Senza dubbio in questo contesto la questione sindacale assume grande importanza. Anche in questo campo assistiamo ad una forte polarizzazione degli interessi in campo, con un modello nuovo di relazioni industriali e sindacali che hanno come primario obiettivo quello di espellere il conflitto da ogni tipo di scenario. I fatti della scorsa settimana a Milano, con l’agggressione ai danni di Cremaschi da parte del servizio d’ordine della CGIL, fanno ben vedere la completa ristrutturazione del sindacato confederale sulla base dell’appoggio incondizionato a Renzi e alle volontà del grande capitale finanziario.
Se il sindacalismo conflittuale sarà in grado di proseguire il suo percorso all’insegna della ricerca della proficua relazione con i movimenti sociali, facendo sponda con questi come avvenuto nelle giornate del 18-19 ottobre e guardando verso il 12 aprile, se ne potrebbero vedere delle belle…
L’errore più grande che si potrebbe fare in questa fase sarebbe cadere in uno dei mille specchietti per allodole che il governo Renzi disseminerà durante il suo percorso. Un’attitudine conciliante e progressista (ma sempre ai fini di riproduzione dei dispositivi di accumulazione!) sul piano dei diritti civili si accompagnerà ad un attacco fortissimo sul tema dei diritti economici e sociali.
E’ sul piano del conflitto, dell’attacco alla gestione di parte delle risorse pubbliche, della rottura dei meccanismi di governance dell’UE che si giocherà la grande sfida tra movimenti e nuova controparte; altro atteggiamento, improntato alla mediazione o ad ottenere “ciò che si riesce” non porterebbe ad altro che ad un endorsement implicito a questo governo.
Ciò sarebbe gravissimo, perché il piano della repressione del conflitto non sarà di certo assente dal governo Renzi. E’ presto per dire se gli arresti della scorsa settimana sono un benvenuto del governo ai movimenti, ma senza dubbio la pace sociale, ordinata da Bruxelles in vista dei nuovi salassi, dovrà essere contrastata da un Renzi che dall’alto dei suoi modi arroganti non sembra intenzionato a lasciare tanta voce ai suoi critici. L’approfondimento della crisi della loro legalità, accompagnato dal nostro necessario mettere enfasi sulla legittimità del conflitto e delle forme di riappropriazione di reddito che si stanno portando avanti in questo paese accompagneranno senza dubbio alcuno i prossimi anni dell’Italia commissariata.
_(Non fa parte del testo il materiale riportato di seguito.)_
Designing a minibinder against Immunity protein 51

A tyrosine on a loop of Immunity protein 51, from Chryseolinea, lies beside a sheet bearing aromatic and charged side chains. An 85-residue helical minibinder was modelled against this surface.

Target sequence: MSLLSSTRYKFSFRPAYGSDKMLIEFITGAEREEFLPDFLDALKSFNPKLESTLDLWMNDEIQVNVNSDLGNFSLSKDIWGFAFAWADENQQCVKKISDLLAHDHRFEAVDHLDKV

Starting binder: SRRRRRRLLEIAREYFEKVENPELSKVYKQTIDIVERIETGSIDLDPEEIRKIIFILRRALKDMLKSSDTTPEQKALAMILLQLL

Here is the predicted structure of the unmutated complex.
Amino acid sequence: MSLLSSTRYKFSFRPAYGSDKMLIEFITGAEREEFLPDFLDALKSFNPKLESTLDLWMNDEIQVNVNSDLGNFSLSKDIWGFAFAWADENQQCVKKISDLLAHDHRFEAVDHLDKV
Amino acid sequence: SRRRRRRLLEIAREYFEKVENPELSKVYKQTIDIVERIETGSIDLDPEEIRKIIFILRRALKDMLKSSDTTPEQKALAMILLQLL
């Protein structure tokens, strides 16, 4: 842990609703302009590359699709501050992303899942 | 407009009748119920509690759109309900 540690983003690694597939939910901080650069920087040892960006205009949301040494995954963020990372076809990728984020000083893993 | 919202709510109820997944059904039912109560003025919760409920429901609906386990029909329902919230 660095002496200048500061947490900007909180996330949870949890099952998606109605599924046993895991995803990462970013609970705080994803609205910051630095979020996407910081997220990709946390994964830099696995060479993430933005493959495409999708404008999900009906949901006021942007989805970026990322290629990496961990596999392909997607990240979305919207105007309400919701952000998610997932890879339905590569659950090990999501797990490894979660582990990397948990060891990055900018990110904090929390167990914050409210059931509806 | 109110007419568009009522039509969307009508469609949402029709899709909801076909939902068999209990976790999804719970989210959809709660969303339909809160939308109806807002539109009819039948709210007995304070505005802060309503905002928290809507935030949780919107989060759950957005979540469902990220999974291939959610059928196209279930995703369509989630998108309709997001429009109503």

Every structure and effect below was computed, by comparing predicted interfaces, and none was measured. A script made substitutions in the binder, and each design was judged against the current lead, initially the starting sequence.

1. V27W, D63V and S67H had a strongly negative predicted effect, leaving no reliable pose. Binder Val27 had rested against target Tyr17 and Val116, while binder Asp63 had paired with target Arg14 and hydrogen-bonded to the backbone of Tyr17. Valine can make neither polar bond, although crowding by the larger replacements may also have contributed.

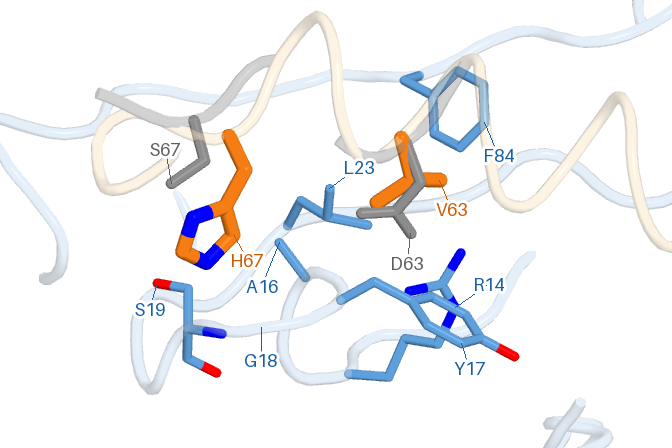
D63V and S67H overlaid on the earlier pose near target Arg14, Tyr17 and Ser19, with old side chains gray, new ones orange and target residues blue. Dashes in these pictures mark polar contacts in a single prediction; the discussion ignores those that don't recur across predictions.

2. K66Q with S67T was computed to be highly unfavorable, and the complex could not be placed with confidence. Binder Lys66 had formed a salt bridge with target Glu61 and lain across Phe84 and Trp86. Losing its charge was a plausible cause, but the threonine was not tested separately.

Nel convegno appena tenutosi a Bologna, i temi della resistenza a questa fase di ristrutturazione della controparte sono stati sviscerati a partire dalla singolarità di ogni vertenza territoriale, di ogni ragionamento su una particolare istituzione della controparte, di ogni forma di resistenza al saccheggio dei territori e/o della dignità delle persone. Un filo rosso va cercato nella costruzione di una soggettività altra, che si forma nelle lotte e nell’opposizione irriducibile ad ogni tentativo di pacificazione sociale in nome di qualche briciola. Il caso dell’Expo di Milano, con le migliaia di volontari assoldati a costo quasi nullo ci mostra il ricatto impersonificato da Renzi: qualche briciola ai nuovi e vecchi poveri, in cambio di un sostegno al progetto di ricostruzione dei margini di profitti di pochi.
Non ci staremo sin dal primo giorno.